What to produce:
Make an exact copy of the records that follow, with each picture omitted.

Provided information:

= Beginning of Section =

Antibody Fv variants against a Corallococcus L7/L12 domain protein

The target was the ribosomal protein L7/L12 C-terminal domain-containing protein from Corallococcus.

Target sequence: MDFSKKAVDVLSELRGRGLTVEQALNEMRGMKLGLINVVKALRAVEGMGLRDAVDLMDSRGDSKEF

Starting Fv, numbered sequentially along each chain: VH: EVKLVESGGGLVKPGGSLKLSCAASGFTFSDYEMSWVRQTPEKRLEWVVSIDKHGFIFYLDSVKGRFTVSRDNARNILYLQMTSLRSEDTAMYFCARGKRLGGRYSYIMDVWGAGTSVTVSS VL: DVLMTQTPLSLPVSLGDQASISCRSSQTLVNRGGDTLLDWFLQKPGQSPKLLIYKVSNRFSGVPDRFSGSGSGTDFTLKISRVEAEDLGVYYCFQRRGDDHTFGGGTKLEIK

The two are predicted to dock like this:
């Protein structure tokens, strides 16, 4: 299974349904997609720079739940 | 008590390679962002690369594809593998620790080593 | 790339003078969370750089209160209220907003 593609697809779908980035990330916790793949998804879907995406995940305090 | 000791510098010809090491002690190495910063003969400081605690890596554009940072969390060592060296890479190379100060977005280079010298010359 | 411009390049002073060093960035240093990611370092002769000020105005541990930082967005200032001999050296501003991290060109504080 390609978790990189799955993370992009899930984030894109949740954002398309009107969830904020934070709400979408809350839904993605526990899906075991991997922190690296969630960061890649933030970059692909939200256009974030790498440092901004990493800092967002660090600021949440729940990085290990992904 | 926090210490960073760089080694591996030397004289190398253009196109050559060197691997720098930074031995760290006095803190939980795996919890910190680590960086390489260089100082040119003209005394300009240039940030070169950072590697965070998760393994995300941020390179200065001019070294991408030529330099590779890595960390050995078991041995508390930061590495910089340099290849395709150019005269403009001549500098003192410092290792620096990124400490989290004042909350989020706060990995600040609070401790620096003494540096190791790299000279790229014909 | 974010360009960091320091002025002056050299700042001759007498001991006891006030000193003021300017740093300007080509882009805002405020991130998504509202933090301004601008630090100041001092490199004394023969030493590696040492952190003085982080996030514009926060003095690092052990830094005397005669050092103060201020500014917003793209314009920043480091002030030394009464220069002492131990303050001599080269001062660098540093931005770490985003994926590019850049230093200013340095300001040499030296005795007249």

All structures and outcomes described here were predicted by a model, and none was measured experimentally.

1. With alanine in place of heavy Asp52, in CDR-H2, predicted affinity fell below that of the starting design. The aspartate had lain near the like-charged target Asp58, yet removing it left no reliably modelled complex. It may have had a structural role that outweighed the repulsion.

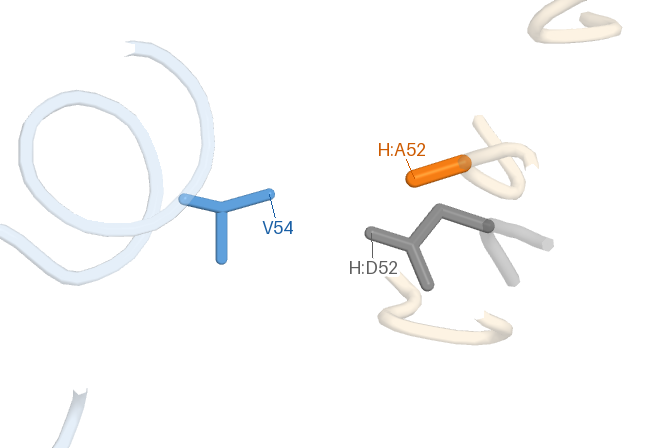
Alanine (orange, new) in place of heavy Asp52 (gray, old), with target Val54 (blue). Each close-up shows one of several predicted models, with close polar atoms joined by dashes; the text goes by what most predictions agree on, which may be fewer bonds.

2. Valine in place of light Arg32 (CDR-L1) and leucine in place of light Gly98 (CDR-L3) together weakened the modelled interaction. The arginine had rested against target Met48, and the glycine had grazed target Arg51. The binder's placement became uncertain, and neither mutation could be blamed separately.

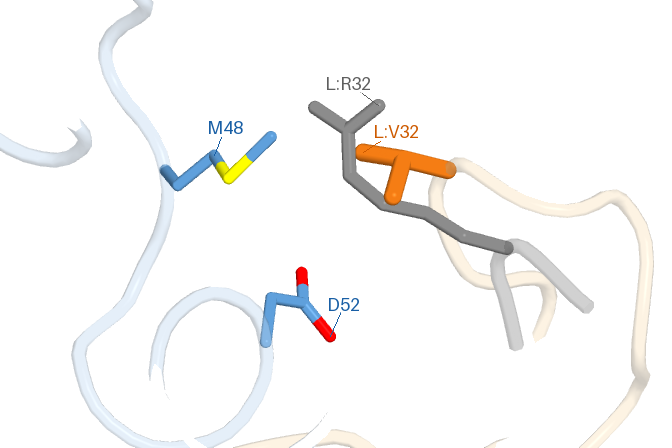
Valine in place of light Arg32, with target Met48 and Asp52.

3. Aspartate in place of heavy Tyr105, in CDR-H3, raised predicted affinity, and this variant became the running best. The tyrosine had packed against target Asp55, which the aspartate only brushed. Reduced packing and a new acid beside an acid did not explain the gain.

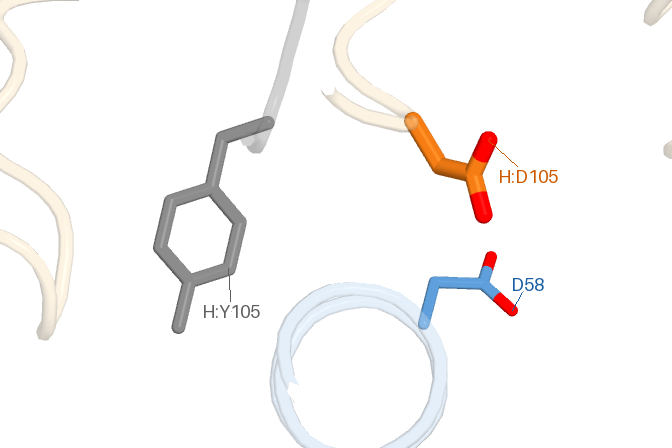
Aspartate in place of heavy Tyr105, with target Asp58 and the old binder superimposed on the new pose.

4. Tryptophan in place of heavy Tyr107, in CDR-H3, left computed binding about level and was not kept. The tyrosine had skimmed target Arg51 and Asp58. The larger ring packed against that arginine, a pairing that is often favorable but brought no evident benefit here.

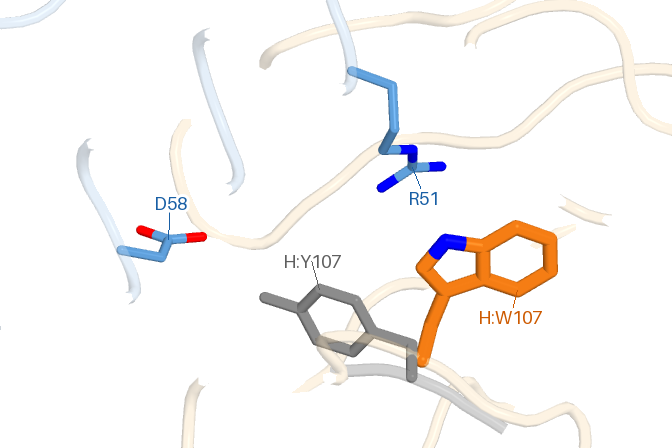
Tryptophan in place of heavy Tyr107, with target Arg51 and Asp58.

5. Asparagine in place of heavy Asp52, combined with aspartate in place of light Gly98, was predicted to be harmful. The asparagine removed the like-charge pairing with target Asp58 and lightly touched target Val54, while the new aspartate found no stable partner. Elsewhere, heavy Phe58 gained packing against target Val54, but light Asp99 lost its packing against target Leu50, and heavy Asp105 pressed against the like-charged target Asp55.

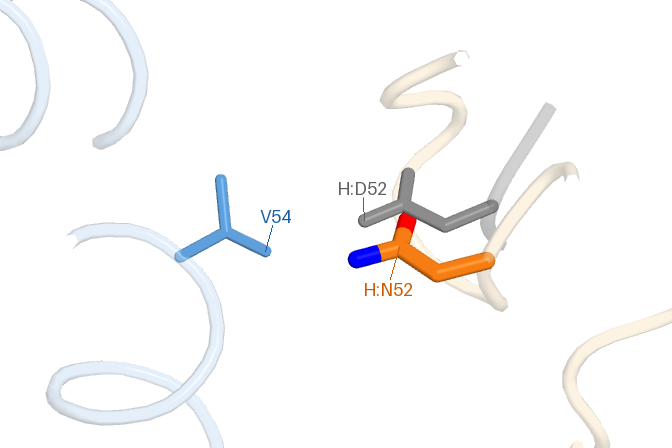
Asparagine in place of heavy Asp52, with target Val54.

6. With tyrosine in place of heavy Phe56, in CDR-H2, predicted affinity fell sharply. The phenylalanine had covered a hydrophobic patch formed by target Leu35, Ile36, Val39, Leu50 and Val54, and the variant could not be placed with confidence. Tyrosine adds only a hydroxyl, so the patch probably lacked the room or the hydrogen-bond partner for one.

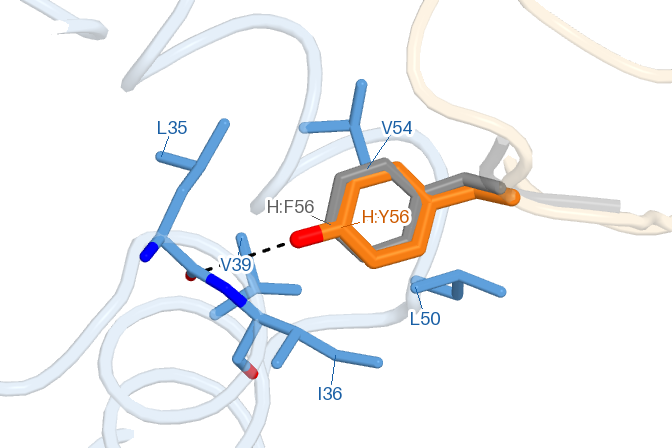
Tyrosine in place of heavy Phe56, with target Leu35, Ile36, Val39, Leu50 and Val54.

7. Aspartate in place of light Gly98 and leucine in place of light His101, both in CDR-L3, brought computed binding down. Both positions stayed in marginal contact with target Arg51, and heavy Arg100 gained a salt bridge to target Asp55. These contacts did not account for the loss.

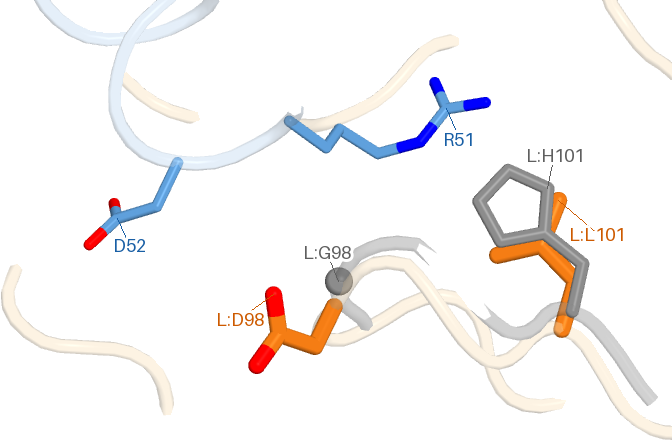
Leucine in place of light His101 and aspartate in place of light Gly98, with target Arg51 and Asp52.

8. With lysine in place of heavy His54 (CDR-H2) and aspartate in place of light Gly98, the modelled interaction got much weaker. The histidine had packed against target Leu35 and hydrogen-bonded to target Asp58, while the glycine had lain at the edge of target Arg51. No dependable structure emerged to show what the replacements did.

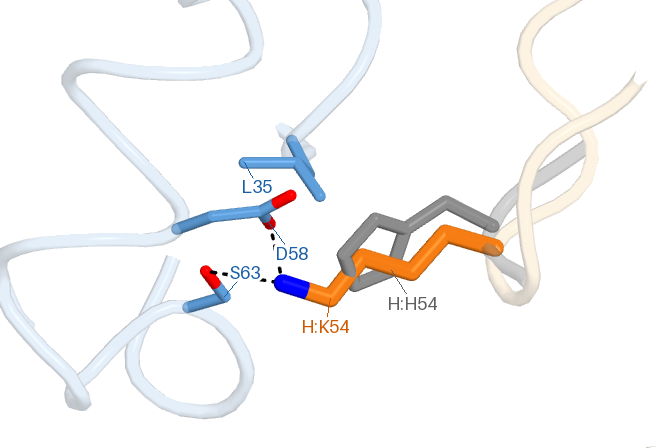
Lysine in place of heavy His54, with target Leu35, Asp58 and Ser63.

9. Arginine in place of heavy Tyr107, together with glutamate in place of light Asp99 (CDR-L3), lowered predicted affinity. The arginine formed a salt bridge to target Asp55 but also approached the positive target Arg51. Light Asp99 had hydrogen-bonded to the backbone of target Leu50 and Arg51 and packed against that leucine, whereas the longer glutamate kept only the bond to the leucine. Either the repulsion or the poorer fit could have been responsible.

= End of Section =

Your response:
Antibody Fv variants against a Corallococcus L7/L12 domain protein

The target was the ribosomal protein L7/L12 C-terminal domain-containing protein from Corallococcus.

Target sequence: MDFSKKAVDVLSELRGRGLTVEQALNEMRGMKLGLINVVKALRAVEGMGLRDAVDLMDSRGDSKEF

Starting Fv, numbered sequentially along each chain: VH: EVKLVESGGGLVKPGGSLKLSCAASGFTFSDYEMSWVRQTPEKRLEWVVSIDKHGFIFYLDSVKGRFTVSRDNARNILYLQMTSLRSEDTAMYFCARGKRLGGRYSYIMDVWGAGTSVTVSS VL: DVLMTQTPLSLPVSLGDQASISCRSSQTLVNRGGDTLLDWFLQKPGQSPKLLIYKVSNRFSGVPDRFSGSGSGTDFTLKISRVEAEDLGVYYCFQRRGDDHTFGGGTKLEIK

The two are predicted to dock like this:
């Protein structure tokens, strides 16, 4: 299974349904997609720079739940 | 008590390679962002690369594809593998620790080593 | 790339003078969370750089209160209220907003 593609697809779908980035990330916790793949998804879907995406995940305090 | 000791510098010809090491002690190495910063003969400081605690890596554009940072969390060592060296890479190379100060977005280079010298010359 | 411009390049002073060093960035240093990611370092002769000020105005541990930082967005200032001999050296501003991290060109504080 390609978790990189799955993370992009899930984030894109949740954002398309009107969830904020934070709400979408809350839904993605526990899906075991991997922190690296969630960061890649933030970059692909939200256009974030790498440092901004990493800092967002660090600021949440729940990085290990992904 | 926090210490960073760089080694591996030397004289190398253009196109050559060197691997720098930074031995760290006095803190939980795996919890910190680590960086390489260089100082040119003209005394300009240039940030070169950072590697965070998760393994995300941020390179200065001019070294991408030529330099590779890595960390050995078991041995508390930061590495910089340099290849395709150019005269403009001549500098003192410092290792620096990124400490989290004042909350989020706060990995600040609070401790620096003494540096190791790299000279790229014909 | 974010360009960091320091002025002056050299700042001759007498001991006891006030000193003021300017740093300007080509882009805002405020991130998504509202933090301004601008630090100041001092490199004394023969030493590696040492952190003085982080996030514009926060003095690092052990830094005397005669050092103060201020500014917003793209314009920043480091002030030394009464220069002492131990303050001599080269001062660098540093931005770490985003994926590019850049230093200013340095300001040499030296005795007249």

All structures and outcomes described here were predicted by a model, and none was measured experimentally.

1. With alanine in place of heavy Asp52, in CDR-H2, predicted affinity fell below that of the starting design. The aspartate had lain near the like-charged target Asp58, yet removing it left no reliably modelled complex. It may have had a structural role that outweighed the repulsion.

Alanine (orange, new) in place of heavy Asp52 (gray, old), with target Val54 (blue). Each close-up shows one of several predicted models, with close polar atoms joined by dashes; the text goes by what most predictions agree on, which may be fewer bonds.

2. Valine in place of light Arg32 (CDR-L1) and leucine in place of light Gly98 (CDR-L3) together weakened the modelled interaction. The arginine had rested against target Met48, and the glycine had grazed target Arg51. The binder's placement became uncertain, and neither mutation could be blamed separately.

Valine in place of light Arg32, with target Met48 and Asp52.

3. Aspartate in place of heavy Tyr105, in CDR-H3, raised predicted affinity, and this variant became the running best. The tyrosine had packed against target Asp55, which the aspartate only brushed. Reduced packing and a new acid beside an acid did not explain the gain.

Aspartate in place of heavy Tyr105, with target Asp58 and the old binder superimposed on the new pose.

4. Tryptophan in place of heavy Tyr107, in CDR-H3, left computed binding about level and was not kept. The tyrosine had skimmed target Arg51 and Asp58. The larger ring packed against that arginine, a pairing that is often favorable but brought no evident benefit here.

Tryptophan in place of heavy Tyr107, with target Arg51 and Asp58.

5. Asparagine in place of heavy Asp52, combined with aspartate in place of light Gly98, was predicted to be harmful. The asparagine removed the like-charge pairing with target Asp58 and lightly touched target Val54, while the new aspartate found no stable partner. Elsewhere, heavy Phe58 gained packing against target Val54, but light Asp99 lost its packing against target Leu50, and heavy Asp105 pressed against the like-charged target Asp55.

Asparagine in place of heavy Asp52, with target Val54.

6. With tyrosine in place of heavy Phe56, in CDR-H2, predicted affinity fell sharply. The phenylalanine had covered a hydrophobic patch formed by target Leu35, Ile36, Val39, Leu50 and Val54, and the variant could not be placed with confidence. Tyrosine adds only a hydroxyl, so the patch probably lacked the room or the hydrogen-bond partner for one.

Tyrosine in place of heavy Phe56, with target Leu35, Ile36, Val39, Leu50 and Val54.

7. Aspartate in place of light Gly98 and leucine in place of light His101, both in CDR-L3, brought computed binding down. Both positions stayed in marginal contact with target Arg51, and heavy Arg100 gained a salt bridge to target Asp55. These contacts did not account for the loss.

Leucine in place of light His101 and aspartate in place of light Gly98, with target Arg51 and Asp52.

8. With lysine in place of heavy His54 (CDR-H2) and aspartate in place of light Gly98, the modelled interaction got much weaker. The histidine had packed against target Leu35 and hydrogen-bonded to target Asp58, while the glycine had lain at the edge of target Arg51. No dependable structure emerged to show what the replacements did.

Lysine in place of heavy His54, with target Leu35, Asp58 and Ser63.

9. Arginine in place of heavy Tyr107, together with glutamate in place of light Asp99 (CDR-L3), lowered predicted affinity. The arginine formed a salt bridge to target Asp55 but also approached the positive target Arg51. Light Asp99 had hydrogen-bonded to the backbone of target Leu50 and Arg51 and packed against that leucine, whereas the longer glutamate kept only the bond to the leucine. Either the repulsion or the poorer fit could have been responsible.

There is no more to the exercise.